Sunday, July 12

Better safe than sorry


Authority to remove China luncheon pork brand from shelves as precaution to maintain state’s ASF-free status

A supermarket worker takes a look at cans of luncheon meat from China which, along with other canned pork products from the country, were still available at some stores in Kuching yesterday.

KUCHING: A luncheon pork brand that was found to be positive with African Swine Fever (ASF) will be removed from the market as soon as possible as a precautionary measure, said Department of Veterinary Services (DVS) Sarawak director Dr Adrian Susin Ambud.

He said the trace of DNA detected in the said product was an inactivated virus, and reiterated the state was still free from ASF.

“Only one product is positive with ASF and we will remove the product from the shelf as soon as possible as we just want to reduce the risk from that product.

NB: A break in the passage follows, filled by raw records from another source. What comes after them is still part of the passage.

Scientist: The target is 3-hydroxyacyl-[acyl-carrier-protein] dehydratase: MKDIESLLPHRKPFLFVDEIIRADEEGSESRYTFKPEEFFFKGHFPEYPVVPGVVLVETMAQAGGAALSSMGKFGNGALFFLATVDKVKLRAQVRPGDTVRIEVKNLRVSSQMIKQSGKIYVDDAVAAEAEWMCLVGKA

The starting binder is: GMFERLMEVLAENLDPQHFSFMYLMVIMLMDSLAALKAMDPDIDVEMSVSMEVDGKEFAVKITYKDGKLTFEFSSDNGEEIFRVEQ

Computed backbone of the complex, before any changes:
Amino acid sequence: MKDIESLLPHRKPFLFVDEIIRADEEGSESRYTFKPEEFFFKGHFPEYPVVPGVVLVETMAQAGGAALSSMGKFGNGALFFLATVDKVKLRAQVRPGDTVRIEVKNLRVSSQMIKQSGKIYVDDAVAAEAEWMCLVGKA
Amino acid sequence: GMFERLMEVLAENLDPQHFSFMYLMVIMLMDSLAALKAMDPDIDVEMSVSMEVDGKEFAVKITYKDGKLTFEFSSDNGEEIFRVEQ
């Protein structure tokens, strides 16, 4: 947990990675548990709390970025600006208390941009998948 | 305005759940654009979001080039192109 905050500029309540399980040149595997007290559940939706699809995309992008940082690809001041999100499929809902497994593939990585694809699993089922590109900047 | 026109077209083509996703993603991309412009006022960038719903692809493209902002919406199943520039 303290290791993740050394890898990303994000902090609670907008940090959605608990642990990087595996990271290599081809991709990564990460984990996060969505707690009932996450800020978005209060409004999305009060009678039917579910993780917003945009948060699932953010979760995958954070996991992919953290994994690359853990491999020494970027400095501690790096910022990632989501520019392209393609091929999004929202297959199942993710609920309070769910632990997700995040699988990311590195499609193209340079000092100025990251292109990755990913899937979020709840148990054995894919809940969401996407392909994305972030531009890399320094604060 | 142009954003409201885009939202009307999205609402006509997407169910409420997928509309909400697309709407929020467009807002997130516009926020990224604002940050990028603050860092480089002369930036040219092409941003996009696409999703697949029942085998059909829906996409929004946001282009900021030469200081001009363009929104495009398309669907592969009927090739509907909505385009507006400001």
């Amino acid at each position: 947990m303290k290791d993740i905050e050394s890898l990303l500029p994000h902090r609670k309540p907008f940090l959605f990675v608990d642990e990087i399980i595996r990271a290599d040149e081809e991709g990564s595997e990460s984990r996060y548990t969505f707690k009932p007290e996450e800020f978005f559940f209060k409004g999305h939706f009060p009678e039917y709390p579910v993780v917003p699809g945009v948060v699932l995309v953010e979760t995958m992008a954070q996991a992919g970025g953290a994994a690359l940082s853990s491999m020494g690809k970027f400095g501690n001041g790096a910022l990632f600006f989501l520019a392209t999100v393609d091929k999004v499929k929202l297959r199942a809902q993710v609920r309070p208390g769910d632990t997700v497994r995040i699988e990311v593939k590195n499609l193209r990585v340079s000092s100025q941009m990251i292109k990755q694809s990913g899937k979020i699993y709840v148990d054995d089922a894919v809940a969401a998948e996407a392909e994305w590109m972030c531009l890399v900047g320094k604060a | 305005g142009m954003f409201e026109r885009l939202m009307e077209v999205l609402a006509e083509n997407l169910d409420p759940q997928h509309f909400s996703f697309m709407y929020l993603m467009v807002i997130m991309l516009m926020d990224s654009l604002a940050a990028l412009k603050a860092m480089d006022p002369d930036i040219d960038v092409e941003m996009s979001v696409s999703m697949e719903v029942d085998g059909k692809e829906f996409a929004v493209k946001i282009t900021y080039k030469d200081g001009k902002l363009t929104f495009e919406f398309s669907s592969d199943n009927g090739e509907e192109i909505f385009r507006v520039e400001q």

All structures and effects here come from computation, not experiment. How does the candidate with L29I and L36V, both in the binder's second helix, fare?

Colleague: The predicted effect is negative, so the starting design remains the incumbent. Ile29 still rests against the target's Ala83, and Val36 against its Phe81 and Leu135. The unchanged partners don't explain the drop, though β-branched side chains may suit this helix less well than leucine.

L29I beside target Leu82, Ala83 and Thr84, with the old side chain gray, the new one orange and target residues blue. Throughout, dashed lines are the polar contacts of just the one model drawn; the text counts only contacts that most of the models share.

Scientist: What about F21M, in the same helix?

“We have tested some other products as well, but they were ASF negative. Not all are affected, so it does not affect our (Sarawak) status yet. We are still free from ASF,” he said following a press conference by Assistant Minister of Agriculture, Native Land and Regional Development Datuk Roland Sagah Wee Inn on the Sarawak Agrofest 2019 event, here yesterday.

Sagah, when responding to the same issue, said although ASF does not affect human beings, it can affect the state’s livestock industry, particularly pigs.

This was the reason why the government, through DVS Sarawak, had issued a statement on Sunday announcing the ban on imports of any pork products from China and some European countries affected by the disease, he added.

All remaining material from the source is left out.